Exfoliation and hetero-element doping are common procedures for band gap engineering and enhancing the photocatalytic properties of g-C₃N₄. A novel and facile strategy for simultaneous exfoliation and hetero-element doping is still in high demand. Herein, we prepared hydroxide and fluoride doped ultrathin g-C₃N₄ nanosheets through the single-step solvothermal exfoliation of bulk g-C₃N₄ (BCN) using varying concentrations of ethanol and hydrofluoric acid (HF). The microscopic and spectroscopic analysis confirmed the doping of hydroxide groups and fluoride groups (HO⁻/F⁻ groups) into g-C₃N₄ nanosheets (HF-CNS). The HO⁻ groups are primarily located at the terminal amino groups of the heptazine rings in HF-CNS, while the F⁻ groups are likely incorporated into the g-C₃N₄ lattice by forming C–F bonds.
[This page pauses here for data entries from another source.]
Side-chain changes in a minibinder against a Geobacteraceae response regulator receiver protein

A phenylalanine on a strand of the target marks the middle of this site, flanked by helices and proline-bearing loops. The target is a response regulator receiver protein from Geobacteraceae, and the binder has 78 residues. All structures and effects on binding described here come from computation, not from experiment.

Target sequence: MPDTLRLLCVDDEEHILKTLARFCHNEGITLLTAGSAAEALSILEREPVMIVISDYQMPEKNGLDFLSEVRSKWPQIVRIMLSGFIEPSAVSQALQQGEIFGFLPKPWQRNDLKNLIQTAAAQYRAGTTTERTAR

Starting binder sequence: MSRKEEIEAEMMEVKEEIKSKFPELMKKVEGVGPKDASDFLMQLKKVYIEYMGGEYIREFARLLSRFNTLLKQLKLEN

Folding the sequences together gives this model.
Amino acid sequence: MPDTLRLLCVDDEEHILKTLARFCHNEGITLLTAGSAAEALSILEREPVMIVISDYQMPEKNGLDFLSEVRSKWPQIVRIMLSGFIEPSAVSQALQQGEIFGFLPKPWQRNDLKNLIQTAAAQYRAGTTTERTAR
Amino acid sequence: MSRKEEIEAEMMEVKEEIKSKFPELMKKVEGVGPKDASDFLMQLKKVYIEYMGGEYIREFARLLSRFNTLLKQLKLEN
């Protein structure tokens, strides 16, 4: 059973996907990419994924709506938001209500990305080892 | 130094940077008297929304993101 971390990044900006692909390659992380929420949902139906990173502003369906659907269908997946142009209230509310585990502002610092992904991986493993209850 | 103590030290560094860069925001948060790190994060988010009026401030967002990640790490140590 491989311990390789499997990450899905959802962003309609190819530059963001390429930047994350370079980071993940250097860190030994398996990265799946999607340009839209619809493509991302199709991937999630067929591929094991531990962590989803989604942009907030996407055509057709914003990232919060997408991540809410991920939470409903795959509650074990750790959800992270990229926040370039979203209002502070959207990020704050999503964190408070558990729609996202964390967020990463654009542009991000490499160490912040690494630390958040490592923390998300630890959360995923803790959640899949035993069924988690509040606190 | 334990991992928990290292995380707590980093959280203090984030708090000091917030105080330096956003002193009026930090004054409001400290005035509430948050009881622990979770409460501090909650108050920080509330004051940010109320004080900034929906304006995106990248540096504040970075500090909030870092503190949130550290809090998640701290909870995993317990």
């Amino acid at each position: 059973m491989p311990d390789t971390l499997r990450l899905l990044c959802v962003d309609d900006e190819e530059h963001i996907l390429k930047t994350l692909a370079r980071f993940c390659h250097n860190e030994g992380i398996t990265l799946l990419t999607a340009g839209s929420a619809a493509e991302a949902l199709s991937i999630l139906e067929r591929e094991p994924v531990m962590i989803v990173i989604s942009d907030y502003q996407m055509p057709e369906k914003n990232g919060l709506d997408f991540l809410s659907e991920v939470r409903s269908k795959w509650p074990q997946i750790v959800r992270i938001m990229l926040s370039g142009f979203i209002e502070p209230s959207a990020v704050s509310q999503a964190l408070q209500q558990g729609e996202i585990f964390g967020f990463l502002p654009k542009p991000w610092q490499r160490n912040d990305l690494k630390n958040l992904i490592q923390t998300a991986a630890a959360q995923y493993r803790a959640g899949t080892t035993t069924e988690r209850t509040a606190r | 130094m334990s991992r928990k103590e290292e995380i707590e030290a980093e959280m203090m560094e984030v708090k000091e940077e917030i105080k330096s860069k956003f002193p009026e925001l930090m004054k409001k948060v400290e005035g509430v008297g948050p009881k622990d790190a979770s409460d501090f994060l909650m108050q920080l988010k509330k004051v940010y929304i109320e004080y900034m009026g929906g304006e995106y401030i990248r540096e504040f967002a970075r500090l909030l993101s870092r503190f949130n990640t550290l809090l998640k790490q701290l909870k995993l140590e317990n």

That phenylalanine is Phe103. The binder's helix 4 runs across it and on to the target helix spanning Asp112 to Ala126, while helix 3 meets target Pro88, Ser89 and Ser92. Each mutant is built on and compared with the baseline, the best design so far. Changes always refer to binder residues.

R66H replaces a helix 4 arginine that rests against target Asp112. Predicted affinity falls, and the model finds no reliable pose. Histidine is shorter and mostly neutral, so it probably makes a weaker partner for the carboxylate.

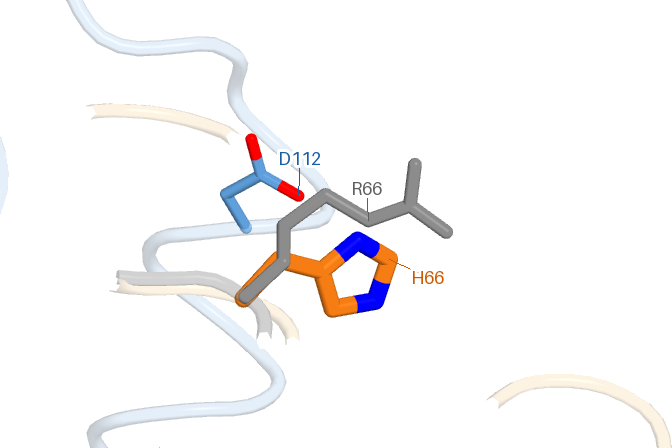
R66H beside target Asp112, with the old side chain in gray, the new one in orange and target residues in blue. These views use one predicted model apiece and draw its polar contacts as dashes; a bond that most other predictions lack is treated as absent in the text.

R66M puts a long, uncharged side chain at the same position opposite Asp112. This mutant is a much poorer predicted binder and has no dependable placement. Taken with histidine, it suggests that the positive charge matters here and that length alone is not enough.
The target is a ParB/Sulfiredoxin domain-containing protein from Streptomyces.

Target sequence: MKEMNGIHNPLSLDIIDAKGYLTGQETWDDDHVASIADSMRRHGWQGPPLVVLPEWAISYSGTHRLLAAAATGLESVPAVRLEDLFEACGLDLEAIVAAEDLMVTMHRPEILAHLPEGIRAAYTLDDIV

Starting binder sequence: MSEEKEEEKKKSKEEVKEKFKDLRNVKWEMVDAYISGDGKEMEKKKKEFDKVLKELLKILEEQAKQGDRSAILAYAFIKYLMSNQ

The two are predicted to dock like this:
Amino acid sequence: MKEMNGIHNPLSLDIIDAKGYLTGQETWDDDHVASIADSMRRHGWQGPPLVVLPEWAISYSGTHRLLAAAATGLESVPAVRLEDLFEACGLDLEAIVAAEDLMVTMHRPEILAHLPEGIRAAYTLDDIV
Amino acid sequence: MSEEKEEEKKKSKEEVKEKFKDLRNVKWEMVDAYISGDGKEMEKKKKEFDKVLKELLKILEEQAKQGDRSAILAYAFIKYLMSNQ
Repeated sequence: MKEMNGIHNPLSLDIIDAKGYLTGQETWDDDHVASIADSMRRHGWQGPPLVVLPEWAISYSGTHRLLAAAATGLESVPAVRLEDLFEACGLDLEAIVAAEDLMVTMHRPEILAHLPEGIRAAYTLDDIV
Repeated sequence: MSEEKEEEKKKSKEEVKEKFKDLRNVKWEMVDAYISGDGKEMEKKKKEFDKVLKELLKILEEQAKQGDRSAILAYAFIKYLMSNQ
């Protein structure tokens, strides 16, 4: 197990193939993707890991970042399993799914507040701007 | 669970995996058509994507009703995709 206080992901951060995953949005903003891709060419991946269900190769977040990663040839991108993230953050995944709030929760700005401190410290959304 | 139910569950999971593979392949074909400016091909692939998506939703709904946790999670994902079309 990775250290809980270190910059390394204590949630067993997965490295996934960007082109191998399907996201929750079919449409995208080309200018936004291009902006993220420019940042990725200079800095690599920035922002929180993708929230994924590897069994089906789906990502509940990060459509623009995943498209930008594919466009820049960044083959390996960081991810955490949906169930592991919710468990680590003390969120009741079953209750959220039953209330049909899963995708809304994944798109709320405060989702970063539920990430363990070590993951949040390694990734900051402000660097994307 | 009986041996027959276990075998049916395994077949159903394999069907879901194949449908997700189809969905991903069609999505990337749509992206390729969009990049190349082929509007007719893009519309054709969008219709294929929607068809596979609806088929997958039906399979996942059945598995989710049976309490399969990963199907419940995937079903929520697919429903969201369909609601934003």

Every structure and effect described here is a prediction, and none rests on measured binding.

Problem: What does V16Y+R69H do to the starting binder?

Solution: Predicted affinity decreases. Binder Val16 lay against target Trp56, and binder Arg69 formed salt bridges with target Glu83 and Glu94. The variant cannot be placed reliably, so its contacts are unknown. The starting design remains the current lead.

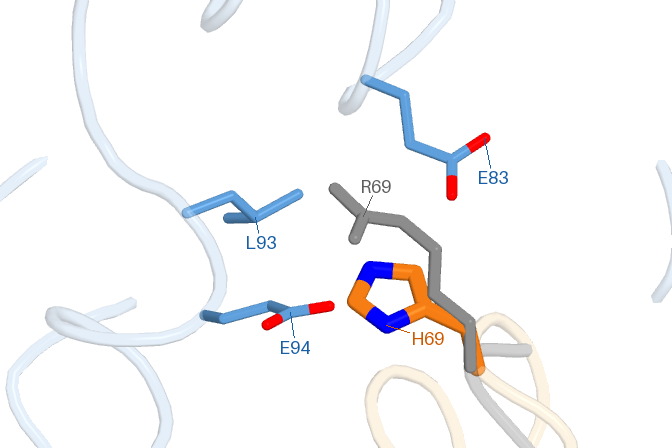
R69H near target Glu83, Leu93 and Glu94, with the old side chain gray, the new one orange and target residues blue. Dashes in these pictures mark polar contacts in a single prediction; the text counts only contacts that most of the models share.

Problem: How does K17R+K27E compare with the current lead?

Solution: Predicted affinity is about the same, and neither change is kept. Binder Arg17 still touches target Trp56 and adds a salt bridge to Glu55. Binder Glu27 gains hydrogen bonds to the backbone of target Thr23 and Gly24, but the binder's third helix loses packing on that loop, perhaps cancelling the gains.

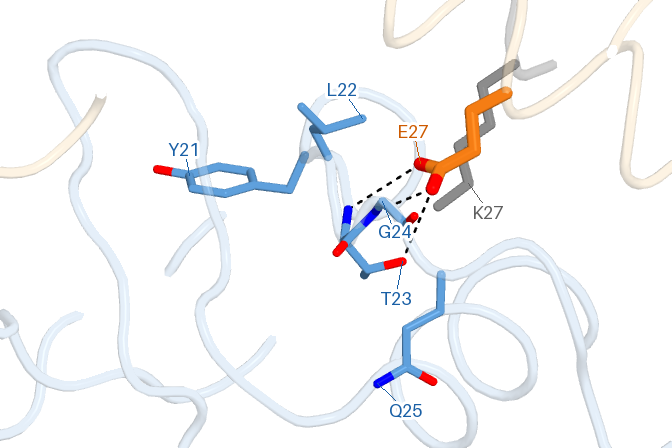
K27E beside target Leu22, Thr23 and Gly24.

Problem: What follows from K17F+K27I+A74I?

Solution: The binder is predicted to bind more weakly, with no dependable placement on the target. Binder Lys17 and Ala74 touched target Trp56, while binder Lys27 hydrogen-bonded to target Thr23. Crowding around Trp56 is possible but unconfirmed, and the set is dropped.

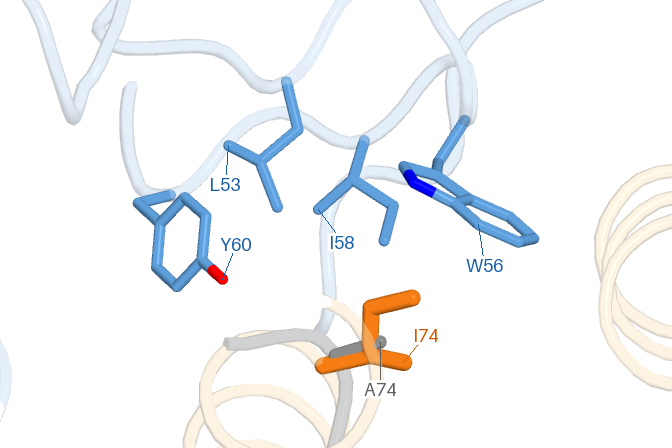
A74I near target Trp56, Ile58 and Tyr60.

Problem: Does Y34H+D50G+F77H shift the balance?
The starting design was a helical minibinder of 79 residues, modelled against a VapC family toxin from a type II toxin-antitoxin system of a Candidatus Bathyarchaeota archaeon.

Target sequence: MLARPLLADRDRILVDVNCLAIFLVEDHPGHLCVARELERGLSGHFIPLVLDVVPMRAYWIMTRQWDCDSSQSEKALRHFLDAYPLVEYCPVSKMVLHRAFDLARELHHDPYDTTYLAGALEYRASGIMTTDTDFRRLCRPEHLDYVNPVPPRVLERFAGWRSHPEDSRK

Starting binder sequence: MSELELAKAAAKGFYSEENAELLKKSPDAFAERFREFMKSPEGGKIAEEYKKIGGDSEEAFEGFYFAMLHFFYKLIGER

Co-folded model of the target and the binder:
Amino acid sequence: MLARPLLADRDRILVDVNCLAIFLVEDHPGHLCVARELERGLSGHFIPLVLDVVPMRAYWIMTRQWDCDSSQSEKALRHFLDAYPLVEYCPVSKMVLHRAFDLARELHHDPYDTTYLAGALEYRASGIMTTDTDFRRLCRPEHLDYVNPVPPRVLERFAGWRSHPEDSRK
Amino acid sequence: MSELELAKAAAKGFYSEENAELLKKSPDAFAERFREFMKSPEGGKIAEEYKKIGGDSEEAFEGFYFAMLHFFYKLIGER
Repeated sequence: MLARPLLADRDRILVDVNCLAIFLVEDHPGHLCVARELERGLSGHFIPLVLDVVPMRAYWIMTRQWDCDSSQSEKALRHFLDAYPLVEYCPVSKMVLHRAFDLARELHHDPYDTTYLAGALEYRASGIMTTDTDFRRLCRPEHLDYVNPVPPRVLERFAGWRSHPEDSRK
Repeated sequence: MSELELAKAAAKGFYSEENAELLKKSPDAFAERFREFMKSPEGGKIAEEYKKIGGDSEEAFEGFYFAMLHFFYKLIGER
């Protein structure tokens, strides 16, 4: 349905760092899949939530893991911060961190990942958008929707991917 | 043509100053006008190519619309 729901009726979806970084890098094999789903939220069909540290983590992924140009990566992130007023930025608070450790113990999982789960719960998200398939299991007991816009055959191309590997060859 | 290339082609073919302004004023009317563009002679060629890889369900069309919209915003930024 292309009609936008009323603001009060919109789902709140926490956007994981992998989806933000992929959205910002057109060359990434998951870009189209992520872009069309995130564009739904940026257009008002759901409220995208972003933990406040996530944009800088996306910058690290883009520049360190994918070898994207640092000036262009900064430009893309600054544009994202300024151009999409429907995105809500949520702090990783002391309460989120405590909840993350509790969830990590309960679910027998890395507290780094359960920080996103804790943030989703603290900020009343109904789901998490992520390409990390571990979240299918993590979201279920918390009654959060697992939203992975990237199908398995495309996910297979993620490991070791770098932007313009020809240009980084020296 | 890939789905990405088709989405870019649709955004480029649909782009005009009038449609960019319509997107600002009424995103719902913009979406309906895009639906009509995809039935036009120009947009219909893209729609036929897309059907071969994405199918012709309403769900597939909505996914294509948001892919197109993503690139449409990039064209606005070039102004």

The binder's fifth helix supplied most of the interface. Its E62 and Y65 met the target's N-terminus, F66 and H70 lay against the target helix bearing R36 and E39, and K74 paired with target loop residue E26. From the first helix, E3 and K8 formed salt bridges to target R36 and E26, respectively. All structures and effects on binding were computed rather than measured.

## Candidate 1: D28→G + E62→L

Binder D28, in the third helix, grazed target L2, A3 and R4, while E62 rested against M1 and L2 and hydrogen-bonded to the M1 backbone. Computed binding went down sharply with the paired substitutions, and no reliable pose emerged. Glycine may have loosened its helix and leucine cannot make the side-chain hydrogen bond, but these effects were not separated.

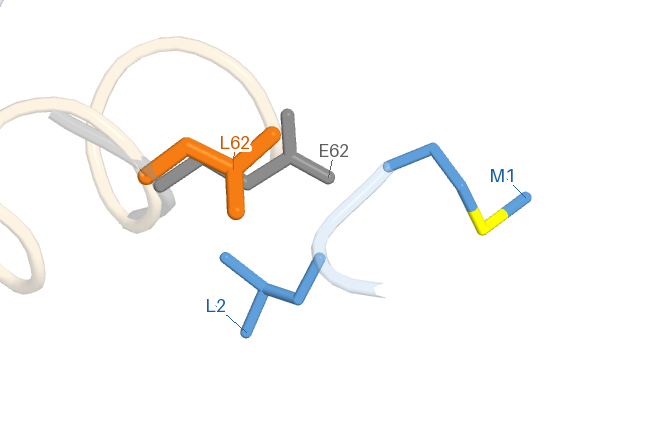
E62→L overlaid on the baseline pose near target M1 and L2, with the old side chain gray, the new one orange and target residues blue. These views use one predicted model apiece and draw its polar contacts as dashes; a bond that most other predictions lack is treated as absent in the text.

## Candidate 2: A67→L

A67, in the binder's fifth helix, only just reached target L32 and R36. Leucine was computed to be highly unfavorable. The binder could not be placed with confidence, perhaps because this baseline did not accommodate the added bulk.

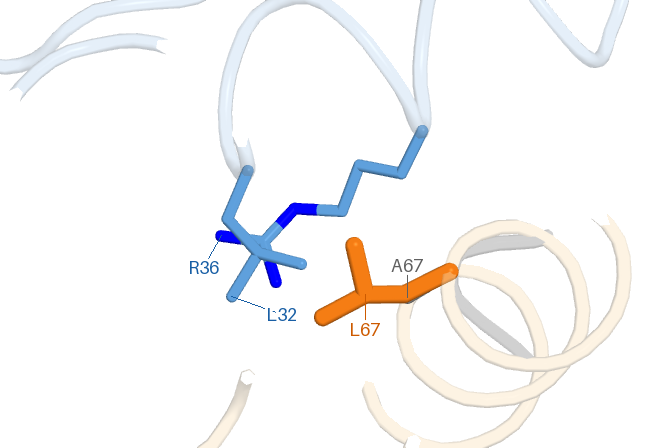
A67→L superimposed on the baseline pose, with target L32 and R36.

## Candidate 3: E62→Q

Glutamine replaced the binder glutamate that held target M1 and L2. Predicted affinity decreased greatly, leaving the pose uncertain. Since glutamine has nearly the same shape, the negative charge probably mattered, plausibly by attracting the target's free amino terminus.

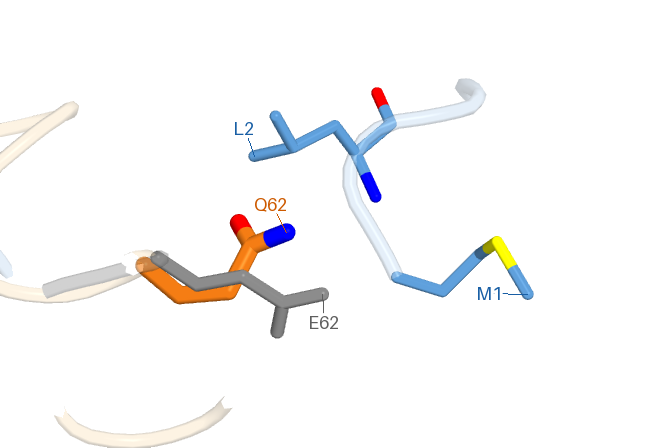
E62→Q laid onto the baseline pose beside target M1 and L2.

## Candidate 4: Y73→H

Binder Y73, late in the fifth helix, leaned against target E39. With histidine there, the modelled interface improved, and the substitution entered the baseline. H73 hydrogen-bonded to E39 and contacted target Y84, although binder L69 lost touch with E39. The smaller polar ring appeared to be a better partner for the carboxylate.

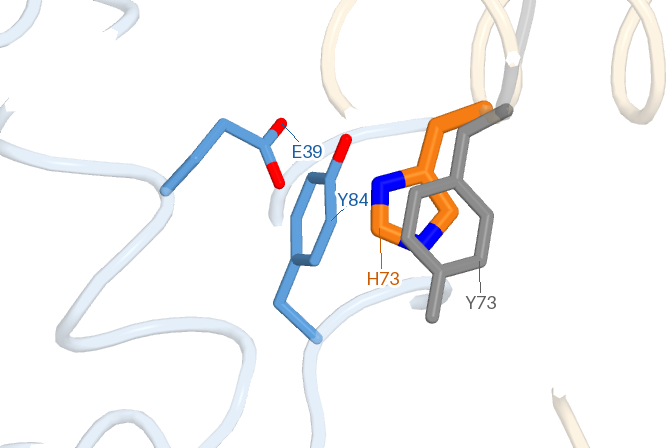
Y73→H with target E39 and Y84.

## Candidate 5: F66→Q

The UV-vis absorption spectra and DFT calculations showed that the electronic band structure, and hence charge carrier recombination, can be tuned by varying the HF amount during the exfoliation process. BET-specific surface area was increased from 18.65 m² g⁻¹ for BCN to 159.87 m² g⁻¹ for HF-CNS. The transient photocurrent increased from 5 μA to 20 μA. HF-CNS significantly improved the photocatalytic degradation of tetracycline, achieving 99% removal in 50 minutes, compared to 20% for BCN. Tetracycline degradation followed pseudo-first-order kinetics, with apparent rate constants (K) increasing from 0.0028 min⁻¹ for BCN to 0.0793 min⁻¹ for HF-CNS, a 30-fold enhancement. The photocatalytic hydrogen evolution for HF-CNS was 11 times higher than that of BCN. The HF-CNS exhibited remarkable stability and reusability, indicating its potential as a promising photocatalyst for green hydrogen production and degradation of organic pollutants.